第四章
前回の続きです。
誤字脱字などありましたら、指摘してくれると嬉しいのでお願いします。
ゴンッ! ゴンッ! ゴンッ!
ミノルは戸を叩く音に反応し、寝床から上半身だけ起きあがる。ミノルの隣で両手で耳を塞ぎ、まだ眠ろうとしているスズランがいた。ミノルはまだ機嫌が治らないのかと嘆息。
一昨日はメンフェゴールが逃げた所為で、ミノルとスズランは逃げたメンフェゴールを捕まえる為に走り回ったり、メンフェゴールに溶かされかけたりとても大変な一日だった。最後は日が落ちてメンフェゴールの動きもさらに鈍くなったところで、ECをちらつかせて誘き寄せ、小屋に戻す事に成功したが、一晩かかった。部屋に戻る頃には日が昇り、ミノルとスズランは疲労と睡魔に襲われ、門はまだ開いてないし、例え昼まで寝ていても赤い実を取るわけではないから関係ない。入れればいい。だから寝ても良し。と甘い考えで二人は熟睡した。その後、日が暮れ、当然、門が閉まり、ソンとムーが心配になって呼びに来るまで二人は寝ていたわけで。

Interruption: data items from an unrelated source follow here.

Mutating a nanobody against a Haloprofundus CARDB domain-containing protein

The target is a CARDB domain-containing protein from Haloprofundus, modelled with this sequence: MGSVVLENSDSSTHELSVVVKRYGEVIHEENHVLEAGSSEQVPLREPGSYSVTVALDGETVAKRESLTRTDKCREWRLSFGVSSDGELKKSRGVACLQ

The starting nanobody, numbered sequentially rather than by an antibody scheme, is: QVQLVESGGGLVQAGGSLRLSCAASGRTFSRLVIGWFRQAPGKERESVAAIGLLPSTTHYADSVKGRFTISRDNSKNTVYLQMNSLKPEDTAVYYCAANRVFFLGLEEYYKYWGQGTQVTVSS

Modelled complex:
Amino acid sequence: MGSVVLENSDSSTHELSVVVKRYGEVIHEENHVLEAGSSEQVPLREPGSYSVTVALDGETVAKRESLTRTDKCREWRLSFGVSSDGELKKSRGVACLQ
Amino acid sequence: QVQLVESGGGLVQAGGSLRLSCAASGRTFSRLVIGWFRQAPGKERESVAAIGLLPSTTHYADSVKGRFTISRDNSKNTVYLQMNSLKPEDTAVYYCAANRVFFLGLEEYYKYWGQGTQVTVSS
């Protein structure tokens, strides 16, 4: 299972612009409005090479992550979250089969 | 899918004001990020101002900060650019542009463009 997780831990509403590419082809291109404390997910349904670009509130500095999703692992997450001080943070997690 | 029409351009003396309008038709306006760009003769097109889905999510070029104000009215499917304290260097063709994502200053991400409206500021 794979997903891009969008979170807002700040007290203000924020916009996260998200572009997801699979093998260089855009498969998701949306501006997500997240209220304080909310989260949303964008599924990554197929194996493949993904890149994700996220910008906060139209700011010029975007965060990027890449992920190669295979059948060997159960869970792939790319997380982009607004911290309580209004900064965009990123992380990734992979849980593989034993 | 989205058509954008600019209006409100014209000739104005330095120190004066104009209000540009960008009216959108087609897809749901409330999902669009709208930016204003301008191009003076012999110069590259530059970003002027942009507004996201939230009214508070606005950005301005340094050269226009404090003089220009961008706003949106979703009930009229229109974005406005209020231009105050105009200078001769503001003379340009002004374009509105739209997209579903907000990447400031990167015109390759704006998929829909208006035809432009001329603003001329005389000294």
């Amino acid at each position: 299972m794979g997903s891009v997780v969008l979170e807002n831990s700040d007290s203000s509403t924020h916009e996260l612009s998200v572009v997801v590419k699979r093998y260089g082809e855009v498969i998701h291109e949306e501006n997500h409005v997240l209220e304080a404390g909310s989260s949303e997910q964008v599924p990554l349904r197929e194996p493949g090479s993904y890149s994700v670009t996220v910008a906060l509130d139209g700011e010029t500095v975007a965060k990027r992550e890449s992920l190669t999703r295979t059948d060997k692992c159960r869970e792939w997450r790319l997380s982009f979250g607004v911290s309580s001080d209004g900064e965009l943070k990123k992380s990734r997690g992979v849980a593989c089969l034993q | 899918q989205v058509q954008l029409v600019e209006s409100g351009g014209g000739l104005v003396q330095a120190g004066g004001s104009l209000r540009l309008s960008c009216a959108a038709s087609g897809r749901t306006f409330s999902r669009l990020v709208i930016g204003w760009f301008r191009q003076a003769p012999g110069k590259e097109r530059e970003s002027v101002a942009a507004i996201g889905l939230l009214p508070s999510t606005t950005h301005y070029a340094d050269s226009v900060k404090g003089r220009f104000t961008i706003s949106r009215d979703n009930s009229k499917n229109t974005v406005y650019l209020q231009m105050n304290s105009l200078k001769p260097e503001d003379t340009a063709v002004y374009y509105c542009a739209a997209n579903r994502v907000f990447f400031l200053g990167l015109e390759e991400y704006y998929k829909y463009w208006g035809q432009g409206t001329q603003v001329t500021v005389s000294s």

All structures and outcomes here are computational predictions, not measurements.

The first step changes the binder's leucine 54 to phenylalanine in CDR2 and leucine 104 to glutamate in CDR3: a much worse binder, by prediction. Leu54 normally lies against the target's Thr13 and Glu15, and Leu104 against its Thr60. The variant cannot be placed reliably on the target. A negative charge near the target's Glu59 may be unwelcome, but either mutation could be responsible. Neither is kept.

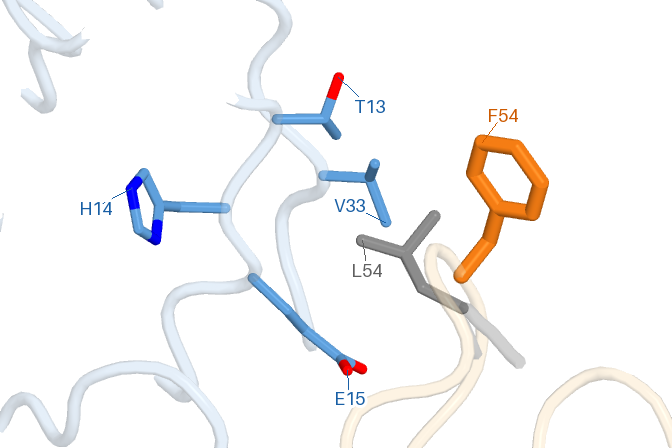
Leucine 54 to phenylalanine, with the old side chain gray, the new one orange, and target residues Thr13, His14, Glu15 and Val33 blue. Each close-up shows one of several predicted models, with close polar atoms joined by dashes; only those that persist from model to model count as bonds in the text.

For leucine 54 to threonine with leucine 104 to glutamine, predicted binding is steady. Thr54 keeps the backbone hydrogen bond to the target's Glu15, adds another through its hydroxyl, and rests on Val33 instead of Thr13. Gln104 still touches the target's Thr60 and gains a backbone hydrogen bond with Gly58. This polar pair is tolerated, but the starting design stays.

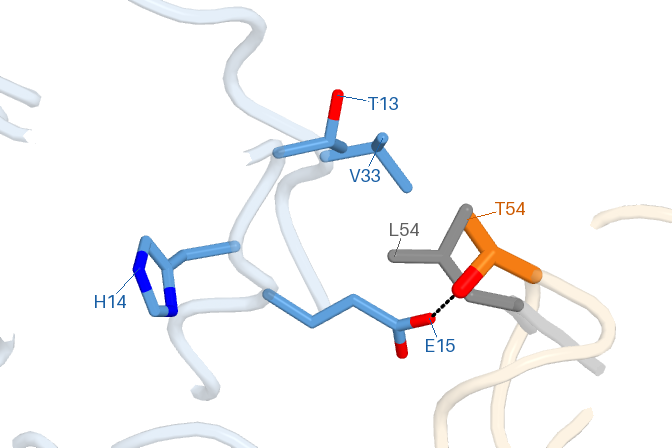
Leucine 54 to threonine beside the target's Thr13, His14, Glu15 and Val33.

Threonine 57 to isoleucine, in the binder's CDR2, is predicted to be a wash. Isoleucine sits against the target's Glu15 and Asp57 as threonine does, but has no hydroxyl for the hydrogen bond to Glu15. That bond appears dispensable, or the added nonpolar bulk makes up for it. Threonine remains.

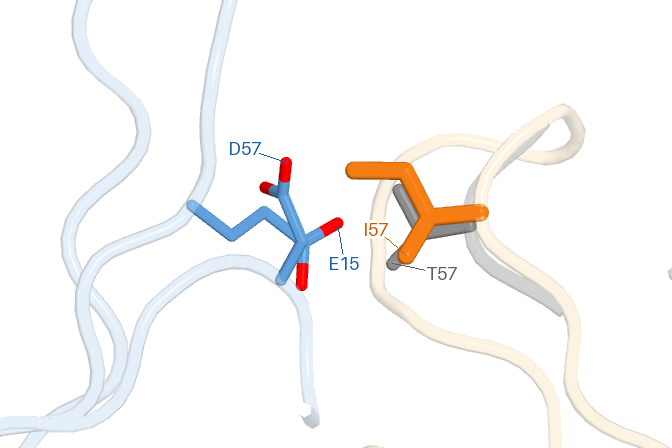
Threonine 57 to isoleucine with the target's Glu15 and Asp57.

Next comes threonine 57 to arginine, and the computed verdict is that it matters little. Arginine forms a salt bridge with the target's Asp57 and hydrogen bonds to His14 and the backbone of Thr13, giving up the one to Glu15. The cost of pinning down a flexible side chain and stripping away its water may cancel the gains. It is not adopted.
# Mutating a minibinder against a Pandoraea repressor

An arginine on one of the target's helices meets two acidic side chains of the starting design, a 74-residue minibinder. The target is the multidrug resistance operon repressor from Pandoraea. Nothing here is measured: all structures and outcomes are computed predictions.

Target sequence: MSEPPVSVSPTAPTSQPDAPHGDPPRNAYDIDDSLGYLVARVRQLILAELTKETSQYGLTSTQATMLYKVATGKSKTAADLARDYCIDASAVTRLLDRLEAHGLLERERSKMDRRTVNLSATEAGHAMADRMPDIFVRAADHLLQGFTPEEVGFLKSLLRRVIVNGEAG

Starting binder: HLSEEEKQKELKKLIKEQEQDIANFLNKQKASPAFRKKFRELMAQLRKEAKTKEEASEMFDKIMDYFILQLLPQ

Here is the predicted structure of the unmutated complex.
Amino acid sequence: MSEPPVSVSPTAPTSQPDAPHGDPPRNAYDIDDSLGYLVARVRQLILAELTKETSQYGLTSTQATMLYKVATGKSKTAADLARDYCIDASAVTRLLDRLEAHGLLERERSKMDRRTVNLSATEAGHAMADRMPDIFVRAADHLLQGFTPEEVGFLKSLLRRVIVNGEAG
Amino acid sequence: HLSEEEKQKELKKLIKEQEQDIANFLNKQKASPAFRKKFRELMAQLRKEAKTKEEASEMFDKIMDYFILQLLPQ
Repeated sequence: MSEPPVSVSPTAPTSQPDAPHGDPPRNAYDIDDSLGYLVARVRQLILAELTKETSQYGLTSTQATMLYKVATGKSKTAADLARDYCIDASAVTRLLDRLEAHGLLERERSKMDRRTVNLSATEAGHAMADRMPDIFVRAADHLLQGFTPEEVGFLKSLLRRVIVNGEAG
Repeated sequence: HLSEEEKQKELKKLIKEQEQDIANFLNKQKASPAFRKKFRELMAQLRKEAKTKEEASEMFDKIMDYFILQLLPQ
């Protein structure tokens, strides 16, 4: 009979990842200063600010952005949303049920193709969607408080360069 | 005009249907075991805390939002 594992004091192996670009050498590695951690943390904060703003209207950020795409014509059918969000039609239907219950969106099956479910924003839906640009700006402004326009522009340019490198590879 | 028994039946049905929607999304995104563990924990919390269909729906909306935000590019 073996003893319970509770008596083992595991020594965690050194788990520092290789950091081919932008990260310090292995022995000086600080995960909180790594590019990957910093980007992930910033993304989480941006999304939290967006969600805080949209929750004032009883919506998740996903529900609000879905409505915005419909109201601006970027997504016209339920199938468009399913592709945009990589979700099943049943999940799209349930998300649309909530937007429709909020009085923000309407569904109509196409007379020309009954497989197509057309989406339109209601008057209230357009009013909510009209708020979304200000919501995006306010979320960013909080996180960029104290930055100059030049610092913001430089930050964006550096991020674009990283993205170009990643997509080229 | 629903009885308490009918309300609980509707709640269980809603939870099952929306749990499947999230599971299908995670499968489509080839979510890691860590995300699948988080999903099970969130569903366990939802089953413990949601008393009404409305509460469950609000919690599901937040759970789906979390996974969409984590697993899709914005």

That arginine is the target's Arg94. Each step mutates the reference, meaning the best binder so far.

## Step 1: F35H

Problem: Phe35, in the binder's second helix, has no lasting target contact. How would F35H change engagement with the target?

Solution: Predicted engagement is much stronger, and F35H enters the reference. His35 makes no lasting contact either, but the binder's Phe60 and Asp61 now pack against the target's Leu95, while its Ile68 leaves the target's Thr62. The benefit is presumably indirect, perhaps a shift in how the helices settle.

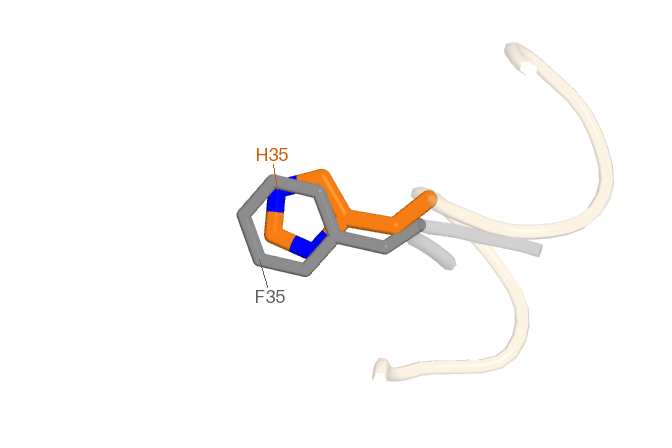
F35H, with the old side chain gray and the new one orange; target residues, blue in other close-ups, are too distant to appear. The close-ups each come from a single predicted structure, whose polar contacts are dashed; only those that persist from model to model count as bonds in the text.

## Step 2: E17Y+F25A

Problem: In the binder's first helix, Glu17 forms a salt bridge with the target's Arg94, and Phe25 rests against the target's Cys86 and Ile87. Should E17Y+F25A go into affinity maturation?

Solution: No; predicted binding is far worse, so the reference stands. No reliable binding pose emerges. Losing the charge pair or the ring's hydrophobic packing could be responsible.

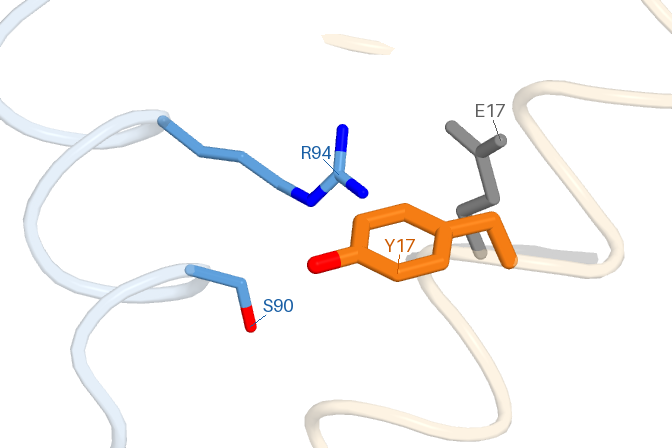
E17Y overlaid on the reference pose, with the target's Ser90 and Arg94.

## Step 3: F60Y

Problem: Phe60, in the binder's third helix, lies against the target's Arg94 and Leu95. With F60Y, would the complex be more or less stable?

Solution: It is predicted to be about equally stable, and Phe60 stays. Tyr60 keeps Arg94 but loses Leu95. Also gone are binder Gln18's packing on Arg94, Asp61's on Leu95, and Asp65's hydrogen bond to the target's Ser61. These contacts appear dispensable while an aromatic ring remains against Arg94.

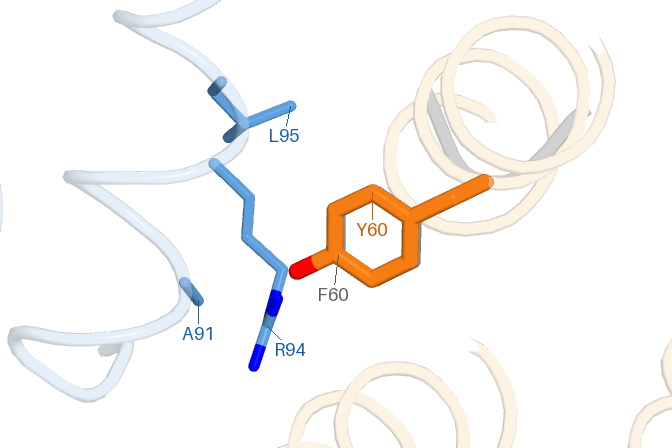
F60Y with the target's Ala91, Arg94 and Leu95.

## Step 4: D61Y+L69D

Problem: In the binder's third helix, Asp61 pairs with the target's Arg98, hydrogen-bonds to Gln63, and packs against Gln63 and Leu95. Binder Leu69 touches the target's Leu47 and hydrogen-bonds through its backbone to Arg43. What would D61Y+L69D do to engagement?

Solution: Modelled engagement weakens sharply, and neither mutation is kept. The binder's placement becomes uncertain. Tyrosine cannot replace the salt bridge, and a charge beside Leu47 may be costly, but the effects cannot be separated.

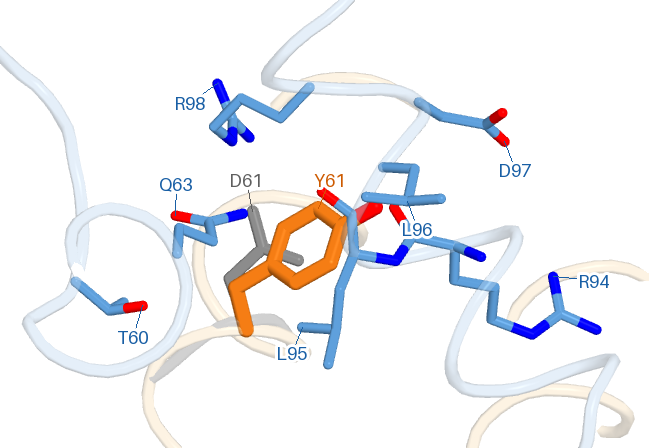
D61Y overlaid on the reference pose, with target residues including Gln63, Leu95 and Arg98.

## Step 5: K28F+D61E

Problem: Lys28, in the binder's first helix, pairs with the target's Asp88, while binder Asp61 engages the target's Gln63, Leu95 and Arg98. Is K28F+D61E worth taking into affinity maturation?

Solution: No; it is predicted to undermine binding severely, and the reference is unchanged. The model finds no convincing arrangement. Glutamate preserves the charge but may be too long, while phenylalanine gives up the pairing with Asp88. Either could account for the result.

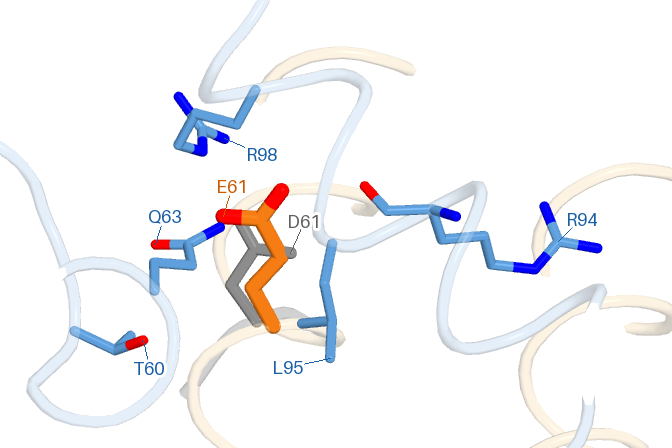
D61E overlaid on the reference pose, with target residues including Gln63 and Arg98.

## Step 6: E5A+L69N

その時、スズランが早く帰ってきたなら起こしてよ! と、喚き散らしていたが、ソンとムーは集会所で旅行のおみやげ話で盛り上がったのと、メンフェゴール脱走の事で、すっかり忘れていたと言い、スズランの攻撃の矛先がミノルに変わってからは少し大人しくなったのだが、今日もまだ拗ねているらしい。今頃、本当は湖の周りでも散策してたのかなとミノルは未練たらしく思う。
ゴンッ! ゴンッ! ゴンッ! ゴンッ!
まだ戸を叩いている。それにしても誰だろう。その時、戸を叩く子供の声が響いた。
「僕だっ! ソンだよ! だから、ミノルっ! 早く開けてくれ!」
ミノルは寝床から急いで降りて戸を開けた。そこには、珍しく息を切らして両手を膝に付いているソンがいた。
ミノルは尋常ではない事が起こっていると察し訊いた。
「何かあったの?」
「メンフェゴールの飼育小屋に沢山の子供が押し寄せてきたんだ」
「でもそれは前にもあったよね? その時もメンフェゴールがいたから何にもせずに終わったから、今回も大丈夫だと――――――」
「ごめん。説明が足りなかった。実はジョージが、なぜだか分からないけどやってきて、メンフェゴールの飼育小屋を壊したんだ。挙げ句の果てにはメンフェゴールまで全部殺したんだよ。飼育小屋には沢山のメンフェゴールの餌用のECが有ったでしょ? それを狙って、子供たちが押し寄せてきたんだ」
「……殺された? あのメンフェゴールが?」
「うん、全匹即死。首とか腕とか捥ぎ取られて絶命しているよ。あと、他の国民の子供たちには部屋から出ないように指示したから安全なはず」
ミノルは愕然とした。『ここ』で最強と謡われ、実際に殺されたところも死骸すらみたことがないメンフェゴールが殺された。しかも、一匹ならともかく、飼育小屋にいた全匹のメンフェゴール、十六匹が殺されたということが信じられなかった。
だって、それが意味することは―――
「国民のみんなは、まだ余分ECを持っているよね?」
急に会話にさっきまで寝ていたスズランが割り込んでくる。耳塞いでたくせにミノルとソンの会話を聞いていたのだろう。ソンが答えた。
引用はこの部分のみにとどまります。